A Petrobrás investiu no projeto de 2001 a 2011 e foi o auge do Grupo, incluindo aulas de teatro, música e capoeira. Hoje, sem grande investimento de alguma empresa, o Nós do Morro se mantém de pé há 38 anos e continua sendo um projeto de acessibilidade à arte e ao teatro de forma totalmente gratuita. Também conta com o apoio dos próprios professores e diretores, além de editais pela internet. “Essa possibilidade de, por 38 anos, fazer o papel do Estado dentro da comunidade é linda e difícil ao mesmo tempo, porque quando você fala de esporte já tem mais ou menos um caminho, tem as pessoas direcionadas, mas quando é a arte é muito subjetivo”, diz Marcello.
Durante muito tempo o Grupo de Teatro atendia somente os moradores do Vidigal, mas com a entrada da Petrobrás e, consequentemente, de mais investimento, a demanda de alunos ficou cada vez maior e com capacidade estrutural para atender a essa procura, abrindo as vagas de alunos para todos. Alunos de outros estados passaram a morar na comunidade, interessados em compor as 18 turmas. Segundo os líderes do projeto, o boom foi motivado, principalmente, pelo sucesso do filme Cidade de Deus. “A maioria de nós trabalhou com papéis importantes no filme. Então na época a gente começou a abrir para todo mundo e é assim até hoje, mas às vezes a gente não consegue incluir quem mora muito longe porque não vão conseguir dar continuidade nas aulas. É uma pena, mas não conseguem e acabam saindo. A renda é relevante sim, mas a seleção hoje em dia é muito mais pela possibilidade de conseguir ir às aulas do que a renda em si. A proposta principal do projeto é conseguir dar acesso a quem não tem”, relata o diretor do Grupo.

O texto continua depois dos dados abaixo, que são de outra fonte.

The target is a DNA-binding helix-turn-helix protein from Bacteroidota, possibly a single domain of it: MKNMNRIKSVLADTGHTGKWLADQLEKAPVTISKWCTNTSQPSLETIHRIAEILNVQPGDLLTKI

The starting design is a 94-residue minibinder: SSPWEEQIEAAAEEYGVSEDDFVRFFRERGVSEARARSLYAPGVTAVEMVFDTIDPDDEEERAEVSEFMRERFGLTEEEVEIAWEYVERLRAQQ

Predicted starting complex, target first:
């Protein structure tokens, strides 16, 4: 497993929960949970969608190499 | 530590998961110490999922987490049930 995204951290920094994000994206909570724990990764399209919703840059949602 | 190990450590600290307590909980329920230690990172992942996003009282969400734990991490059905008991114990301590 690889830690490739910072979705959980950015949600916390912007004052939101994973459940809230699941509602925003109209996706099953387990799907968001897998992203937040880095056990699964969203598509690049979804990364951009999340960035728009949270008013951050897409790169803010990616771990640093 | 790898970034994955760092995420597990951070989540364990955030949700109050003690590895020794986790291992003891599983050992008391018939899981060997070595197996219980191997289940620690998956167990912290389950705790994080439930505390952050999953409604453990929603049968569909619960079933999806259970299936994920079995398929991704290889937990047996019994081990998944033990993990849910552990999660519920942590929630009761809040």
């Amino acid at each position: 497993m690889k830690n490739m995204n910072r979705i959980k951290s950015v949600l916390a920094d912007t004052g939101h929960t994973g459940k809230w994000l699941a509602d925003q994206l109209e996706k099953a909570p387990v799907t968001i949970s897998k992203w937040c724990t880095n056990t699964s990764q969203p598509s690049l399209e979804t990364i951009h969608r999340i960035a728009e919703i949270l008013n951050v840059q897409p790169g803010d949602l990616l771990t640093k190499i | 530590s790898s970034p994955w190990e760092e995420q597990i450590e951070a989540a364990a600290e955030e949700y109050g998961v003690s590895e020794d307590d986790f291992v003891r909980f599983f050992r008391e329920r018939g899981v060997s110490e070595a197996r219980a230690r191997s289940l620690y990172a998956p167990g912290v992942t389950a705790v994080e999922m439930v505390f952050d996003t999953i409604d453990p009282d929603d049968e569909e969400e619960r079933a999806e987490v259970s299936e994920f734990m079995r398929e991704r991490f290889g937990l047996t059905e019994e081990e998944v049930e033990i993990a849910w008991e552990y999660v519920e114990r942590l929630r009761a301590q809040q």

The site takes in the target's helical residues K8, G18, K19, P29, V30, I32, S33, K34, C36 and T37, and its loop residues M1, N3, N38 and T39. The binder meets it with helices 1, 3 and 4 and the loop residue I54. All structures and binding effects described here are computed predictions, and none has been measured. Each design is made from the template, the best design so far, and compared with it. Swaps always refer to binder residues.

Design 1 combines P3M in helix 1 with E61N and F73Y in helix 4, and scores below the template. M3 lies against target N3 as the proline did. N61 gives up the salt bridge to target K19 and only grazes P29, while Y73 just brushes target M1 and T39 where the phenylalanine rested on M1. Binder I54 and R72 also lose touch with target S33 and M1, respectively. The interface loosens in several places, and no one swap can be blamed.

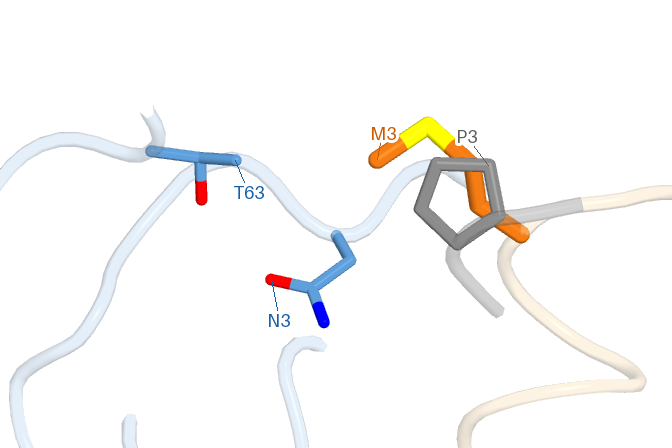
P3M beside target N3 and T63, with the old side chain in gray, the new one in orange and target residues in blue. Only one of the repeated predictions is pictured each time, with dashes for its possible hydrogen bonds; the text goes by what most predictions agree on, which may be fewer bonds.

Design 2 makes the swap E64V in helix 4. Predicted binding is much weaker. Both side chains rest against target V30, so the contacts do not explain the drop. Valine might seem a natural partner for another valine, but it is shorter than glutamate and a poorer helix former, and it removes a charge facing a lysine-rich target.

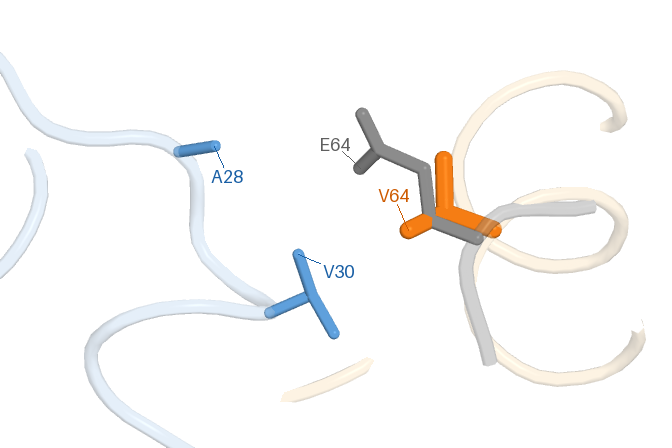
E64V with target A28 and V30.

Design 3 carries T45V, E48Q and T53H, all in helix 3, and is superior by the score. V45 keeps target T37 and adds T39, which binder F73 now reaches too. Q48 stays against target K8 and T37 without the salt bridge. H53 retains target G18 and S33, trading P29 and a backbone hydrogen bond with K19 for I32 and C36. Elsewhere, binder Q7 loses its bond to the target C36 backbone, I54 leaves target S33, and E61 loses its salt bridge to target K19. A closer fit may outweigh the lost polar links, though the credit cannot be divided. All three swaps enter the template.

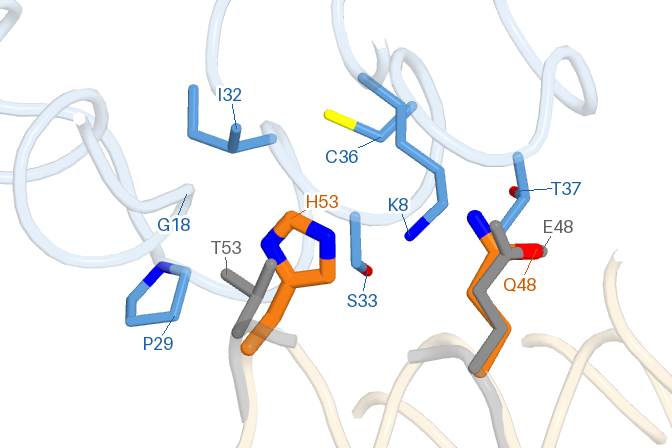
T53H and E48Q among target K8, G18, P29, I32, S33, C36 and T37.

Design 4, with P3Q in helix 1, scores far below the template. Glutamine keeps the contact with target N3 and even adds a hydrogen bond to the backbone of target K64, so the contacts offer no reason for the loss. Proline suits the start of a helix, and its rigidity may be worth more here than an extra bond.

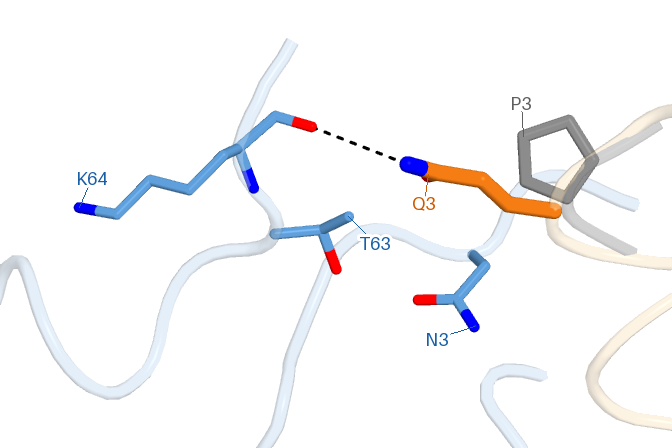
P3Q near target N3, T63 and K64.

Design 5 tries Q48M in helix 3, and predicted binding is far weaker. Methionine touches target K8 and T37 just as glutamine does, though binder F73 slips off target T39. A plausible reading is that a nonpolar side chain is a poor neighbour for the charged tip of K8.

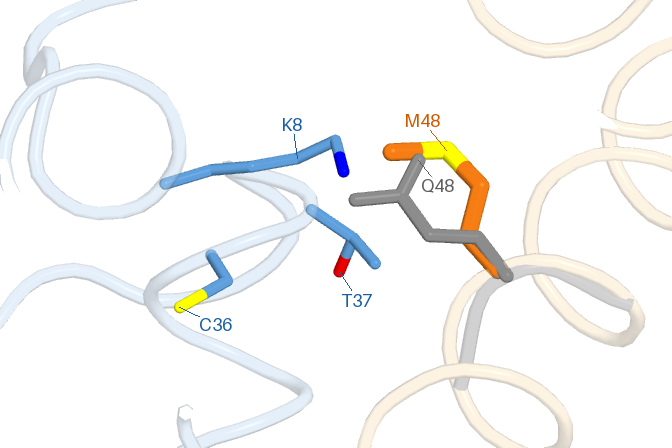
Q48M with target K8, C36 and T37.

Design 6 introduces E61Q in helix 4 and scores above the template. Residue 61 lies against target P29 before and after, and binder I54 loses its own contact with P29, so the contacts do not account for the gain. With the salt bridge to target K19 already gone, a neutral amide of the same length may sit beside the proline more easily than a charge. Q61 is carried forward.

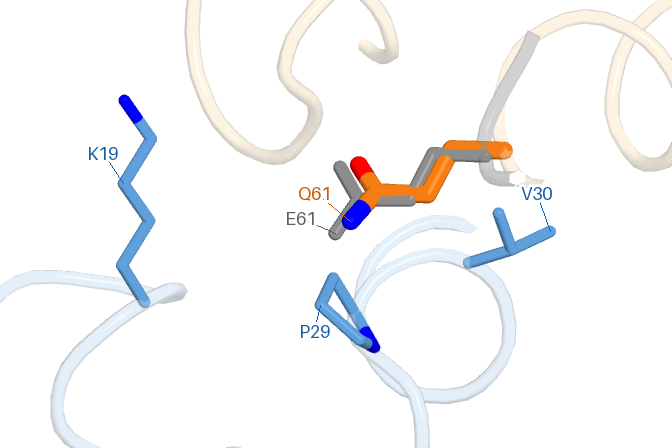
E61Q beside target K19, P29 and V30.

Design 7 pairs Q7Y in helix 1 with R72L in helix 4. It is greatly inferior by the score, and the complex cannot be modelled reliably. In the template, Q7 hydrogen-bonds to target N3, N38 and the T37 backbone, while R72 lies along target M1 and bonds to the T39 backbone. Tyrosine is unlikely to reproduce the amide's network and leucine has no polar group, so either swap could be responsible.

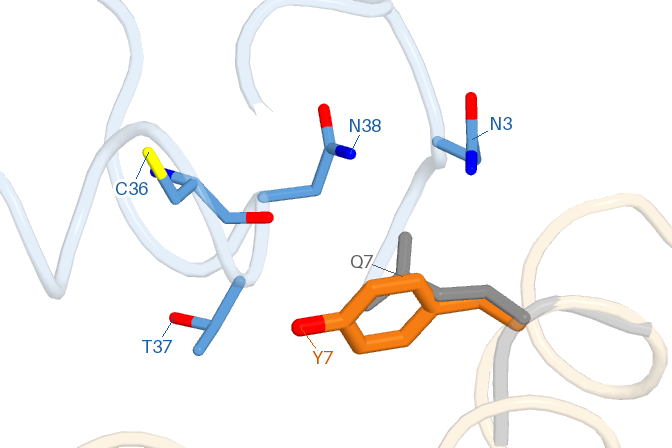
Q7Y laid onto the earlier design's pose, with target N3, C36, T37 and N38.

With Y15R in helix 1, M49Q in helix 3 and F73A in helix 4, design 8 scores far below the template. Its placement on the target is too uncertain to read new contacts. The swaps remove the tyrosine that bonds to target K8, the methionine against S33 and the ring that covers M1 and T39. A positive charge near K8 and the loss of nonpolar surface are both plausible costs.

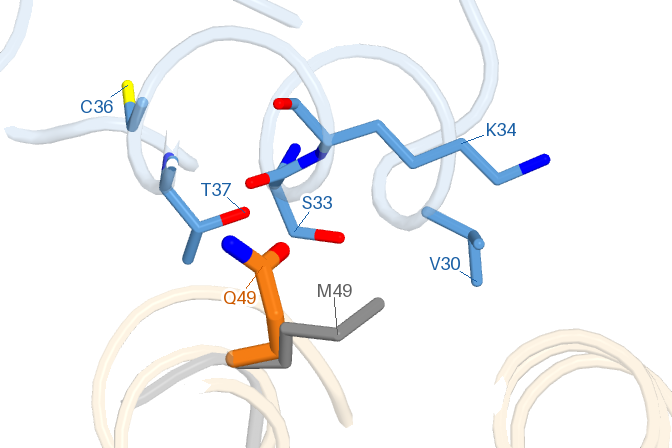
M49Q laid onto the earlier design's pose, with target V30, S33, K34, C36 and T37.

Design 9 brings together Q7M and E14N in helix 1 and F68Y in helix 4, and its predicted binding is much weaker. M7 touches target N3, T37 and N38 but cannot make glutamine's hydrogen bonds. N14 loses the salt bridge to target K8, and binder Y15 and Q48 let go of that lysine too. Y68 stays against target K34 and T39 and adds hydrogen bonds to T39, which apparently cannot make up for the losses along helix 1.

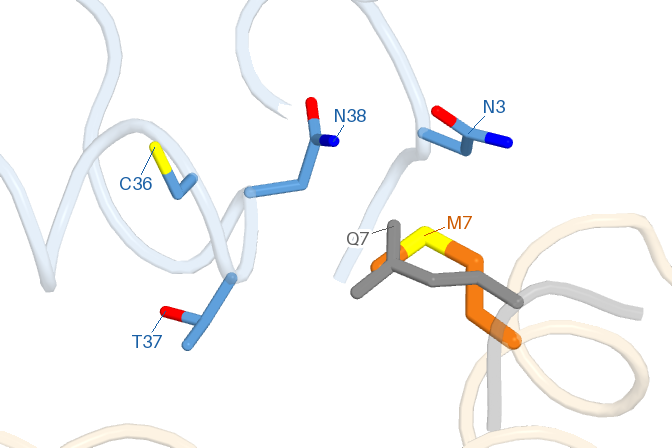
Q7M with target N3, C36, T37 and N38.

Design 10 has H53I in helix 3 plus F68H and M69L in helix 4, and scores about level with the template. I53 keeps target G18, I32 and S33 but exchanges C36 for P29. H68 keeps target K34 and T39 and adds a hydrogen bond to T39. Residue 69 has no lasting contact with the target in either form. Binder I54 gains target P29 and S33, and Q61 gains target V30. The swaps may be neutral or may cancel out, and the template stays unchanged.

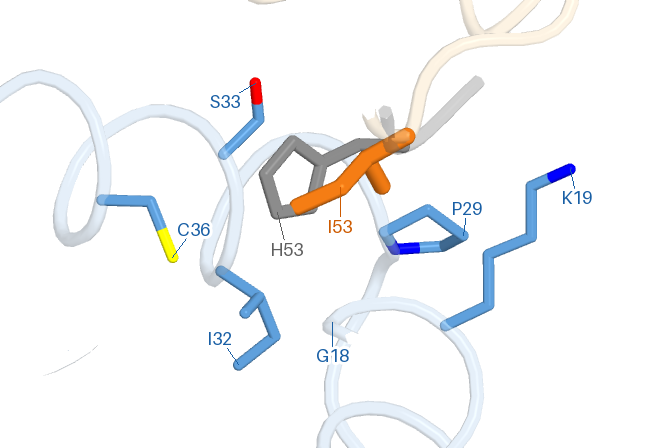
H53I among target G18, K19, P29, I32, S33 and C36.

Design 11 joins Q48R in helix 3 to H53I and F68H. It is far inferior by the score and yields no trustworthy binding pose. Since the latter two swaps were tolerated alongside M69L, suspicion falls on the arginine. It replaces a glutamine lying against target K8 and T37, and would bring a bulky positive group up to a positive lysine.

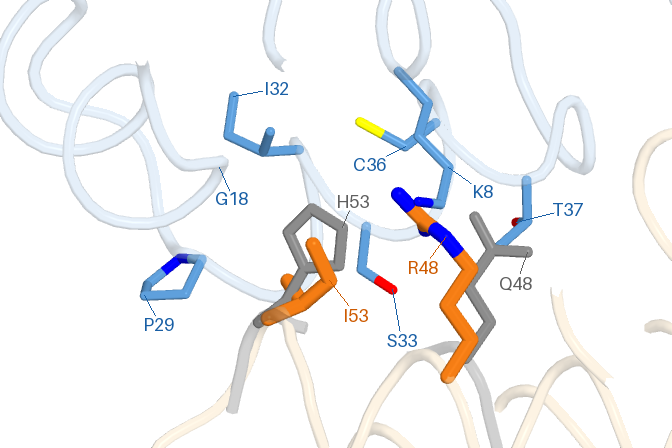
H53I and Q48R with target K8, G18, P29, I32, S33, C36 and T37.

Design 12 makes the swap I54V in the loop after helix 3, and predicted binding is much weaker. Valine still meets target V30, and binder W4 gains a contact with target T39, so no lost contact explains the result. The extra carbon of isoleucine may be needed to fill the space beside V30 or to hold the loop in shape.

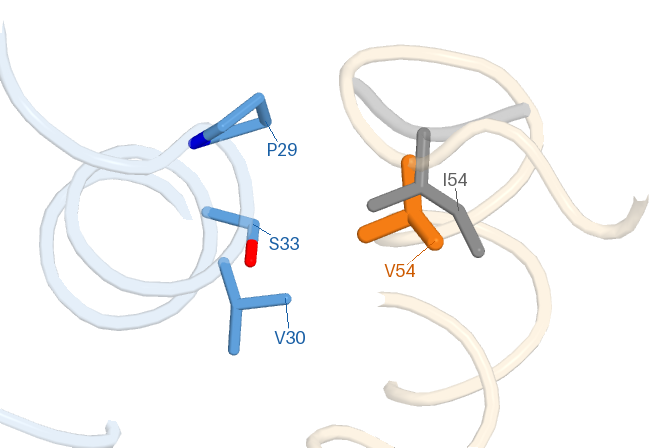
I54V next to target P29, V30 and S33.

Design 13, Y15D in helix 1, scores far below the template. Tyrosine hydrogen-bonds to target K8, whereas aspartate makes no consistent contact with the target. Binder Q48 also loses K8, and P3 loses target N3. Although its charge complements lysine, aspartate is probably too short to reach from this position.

O Grupo de Teatro Nós do Morro é um projeto que vive há 38 anos e nasceu pela comunidade e para a comunidade, por tornar acessível a arte para aqueles que não têm acesso e que não têm visibilidade pelo Estado. “O Nós do Morro vive com a realidade diária e isso não é fácil. Hoje nós abrimos dentro do Vidigal uma fusão sociocultural, porque é importante ter jovens de outras comunidades que não têm essa chance e encontram aqui no Vidigal uma oportunidade digna. É um grupo de teatro onde a base é o coletivo, ideia multiplicadora. O teatro te liberta, te dá viagens e oportunidades inimagináveis. Meu sonho é atingir essas pessoas que também sonham, o que me fortalece é a paixão, quando eu percebo essas crianças acreditando que a vida levada através da arte é mais bonita de ser vivida, é mais firme”, relata Guti Fraga, ator e fundador do Grupo Nós do Morro.